How to Make Use of Google All-New Crawl Stats Report
Here’s the official tweet from Google Search Central.
What is Google Crawl Stats Report
The Crawl Stats report shows you statistics about Google’s crawling history on your website. For instance, how many requests were made and when, what your server response was, and any availability issues encountered. You can use this report to detect whether Google encounters serving problems when crawling your site.
So, looks like it’s an amazing tool for SEOs to find out what’s wrong with your website. And of course, help fix those things that are causing Google not to crawl your website properly.
For beginner SEOs, let’s take a step back.
What is search engine crawling?
Crawling is the first out of the three primary functions of search engines. The functions are Crawling, Indexing, and Ranking.
- Crawling: This is the first step where a search engine discovers a new link/URL from a website and scans the content.
- Indexing: In this step, a search engine stores and organizes the content discovered during the crawling process.
- Rank: In this step, a search engine chooses parts of the content indexed that match a search query in an ordered list format (Most relevant to least relevant).
What does Crawl Stats show?
As of now, crawl stats provides the following stats.
- Total crawl requests to the entire website in the chosen timespan.
- Total downloaded size in Bytes.
- Average response time in Microseconds.
Total crawl requests
A total number of crawl requests to your site, in the time span shown. Duplicate requests to the same URL are counted.
Total downloaded size
The total size of all files and resources downloaded during crawling, during the period shown. If a resource is already cached from a previous crawl it is not counted.
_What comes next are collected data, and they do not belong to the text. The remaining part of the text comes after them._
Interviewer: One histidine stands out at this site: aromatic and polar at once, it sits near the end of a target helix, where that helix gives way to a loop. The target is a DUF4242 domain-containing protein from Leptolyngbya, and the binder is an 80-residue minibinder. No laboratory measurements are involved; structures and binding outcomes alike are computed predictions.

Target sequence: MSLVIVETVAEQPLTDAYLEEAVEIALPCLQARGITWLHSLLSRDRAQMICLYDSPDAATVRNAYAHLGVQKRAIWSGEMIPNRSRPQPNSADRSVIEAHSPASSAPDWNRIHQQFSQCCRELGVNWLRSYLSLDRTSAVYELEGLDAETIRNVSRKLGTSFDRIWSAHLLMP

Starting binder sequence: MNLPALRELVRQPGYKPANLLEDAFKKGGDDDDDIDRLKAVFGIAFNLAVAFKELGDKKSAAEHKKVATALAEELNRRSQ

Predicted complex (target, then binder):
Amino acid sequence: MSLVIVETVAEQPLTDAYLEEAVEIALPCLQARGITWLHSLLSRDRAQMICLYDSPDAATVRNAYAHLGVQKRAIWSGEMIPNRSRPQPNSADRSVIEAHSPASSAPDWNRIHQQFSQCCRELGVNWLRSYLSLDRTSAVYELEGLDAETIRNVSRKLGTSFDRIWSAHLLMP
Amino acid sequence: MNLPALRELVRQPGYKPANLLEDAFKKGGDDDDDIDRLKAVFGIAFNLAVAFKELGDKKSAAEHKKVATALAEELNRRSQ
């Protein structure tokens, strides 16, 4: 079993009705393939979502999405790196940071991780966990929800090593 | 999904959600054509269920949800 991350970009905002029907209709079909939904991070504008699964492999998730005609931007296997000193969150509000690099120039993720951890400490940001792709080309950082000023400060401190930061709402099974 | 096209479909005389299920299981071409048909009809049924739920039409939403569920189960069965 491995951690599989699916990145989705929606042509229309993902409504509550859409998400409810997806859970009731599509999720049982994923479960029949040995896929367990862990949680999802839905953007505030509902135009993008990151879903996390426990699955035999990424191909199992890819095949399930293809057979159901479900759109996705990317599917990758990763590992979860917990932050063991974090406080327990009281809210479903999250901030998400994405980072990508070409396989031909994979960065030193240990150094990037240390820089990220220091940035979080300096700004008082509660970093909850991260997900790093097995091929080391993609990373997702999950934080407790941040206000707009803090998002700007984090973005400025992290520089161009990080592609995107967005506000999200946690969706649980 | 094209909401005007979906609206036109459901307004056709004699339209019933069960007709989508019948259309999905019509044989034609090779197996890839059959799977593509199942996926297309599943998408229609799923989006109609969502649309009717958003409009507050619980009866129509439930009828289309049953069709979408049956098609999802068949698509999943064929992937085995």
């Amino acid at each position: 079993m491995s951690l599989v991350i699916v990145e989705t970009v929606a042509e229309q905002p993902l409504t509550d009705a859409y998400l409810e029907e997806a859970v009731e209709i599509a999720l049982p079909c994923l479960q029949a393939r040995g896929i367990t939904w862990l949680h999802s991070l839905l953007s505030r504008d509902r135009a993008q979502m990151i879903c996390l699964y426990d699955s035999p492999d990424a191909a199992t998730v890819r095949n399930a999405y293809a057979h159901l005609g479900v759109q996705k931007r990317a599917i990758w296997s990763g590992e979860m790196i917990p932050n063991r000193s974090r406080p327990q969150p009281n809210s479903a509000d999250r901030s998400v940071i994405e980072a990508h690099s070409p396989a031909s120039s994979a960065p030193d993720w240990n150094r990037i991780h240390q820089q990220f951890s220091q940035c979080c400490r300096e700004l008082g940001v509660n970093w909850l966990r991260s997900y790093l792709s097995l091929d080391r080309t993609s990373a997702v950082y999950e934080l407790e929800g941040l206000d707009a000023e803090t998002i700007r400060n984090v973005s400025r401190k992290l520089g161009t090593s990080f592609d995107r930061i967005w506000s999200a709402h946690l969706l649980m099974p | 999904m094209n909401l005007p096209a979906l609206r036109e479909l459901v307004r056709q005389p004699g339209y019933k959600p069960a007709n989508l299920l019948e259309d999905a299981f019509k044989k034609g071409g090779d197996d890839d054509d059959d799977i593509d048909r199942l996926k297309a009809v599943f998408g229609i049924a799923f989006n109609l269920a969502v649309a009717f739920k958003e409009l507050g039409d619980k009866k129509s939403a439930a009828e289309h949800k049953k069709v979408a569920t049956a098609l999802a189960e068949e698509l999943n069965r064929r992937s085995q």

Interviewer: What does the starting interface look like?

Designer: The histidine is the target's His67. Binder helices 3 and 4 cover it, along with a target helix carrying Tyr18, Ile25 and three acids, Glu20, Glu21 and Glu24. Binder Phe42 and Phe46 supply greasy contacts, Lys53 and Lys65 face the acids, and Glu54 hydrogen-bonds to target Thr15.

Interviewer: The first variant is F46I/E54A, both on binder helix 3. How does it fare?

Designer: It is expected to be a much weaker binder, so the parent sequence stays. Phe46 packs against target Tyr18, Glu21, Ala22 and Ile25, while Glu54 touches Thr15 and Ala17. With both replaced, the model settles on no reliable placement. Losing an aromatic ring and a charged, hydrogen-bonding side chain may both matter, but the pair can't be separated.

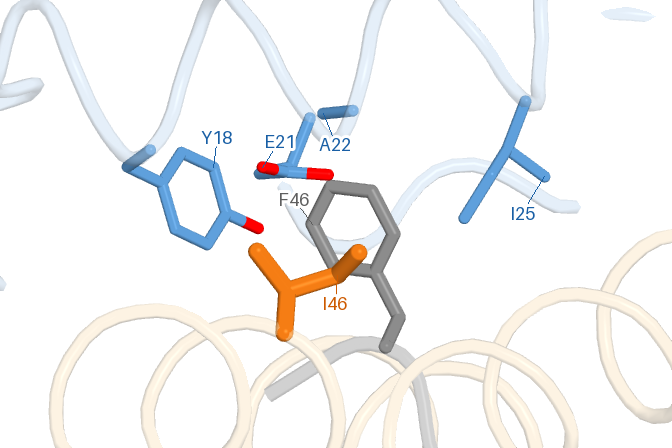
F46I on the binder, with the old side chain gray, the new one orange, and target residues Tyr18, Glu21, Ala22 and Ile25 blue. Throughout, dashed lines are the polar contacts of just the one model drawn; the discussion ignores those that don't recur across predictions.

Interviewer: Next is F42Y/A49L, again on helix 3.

Bytes include file HTML, associated image bytes, script files, and CSS files.
Average page response time
Average page response time for a crawl request to retrieve the page content. Does not include retrieving page resources (scripts, images, and other linked or embedded content) or page rendering time.
Source – Google
Google Search Console will also show us the child domains in your website and the issues associated with them if any.
Clicking on the items will reveal the details.
It also shows the crawl requests breakdown by the response, file type, purpose, and Google bot type.
Crawl Stats by File Type
This metric shows the split between different file types and if there are any unusual issues that need attention.
Also, this is an excellent way to figure out if there are issues with any particular file type you’re hosting, that are causing a larger issue – like page speed and load times.
For example, if there are several/any JS files that is taking an unnatural amount of time to crawl. Perhaps from a third part site like (Facebook or Google AdSense).
Click through on each file type to narrow down on the issue.
Crawl Stats by Response
Crawl stats by response is probably the best way to find out if there are common issues with your website.
Like 404 errors (broken links) for example.
It shows five types of responses. From OK (200), Not Modified (304), Moved Permanently (301), Not Found (404) to Page could not be reached.
A sudden spike in any of these could mean there’s an issue gone undetected and you need to fix it asap.
Nice!
To summarise, here’s how SEOs can make use of Google’s Crawl Stats report.
- Evaluate site health check in one glance.
- Find out what resources are causing page load issues. (using Crawl Stats by File Type)
- Find out issues with broken links, 301 redirects, etc (using Crawl Stats by Response)
- Find out health issues of child/sub domains separately.
- Find out if any part of the website is unavailable for crawling. (using Host Status)
I think Crawl Stats is going to be the go-to place for SEOs to do a reliable site health check, without using third-party tools.
It’s nice to see Google Search Central team come up with these useful updates. Long time coming!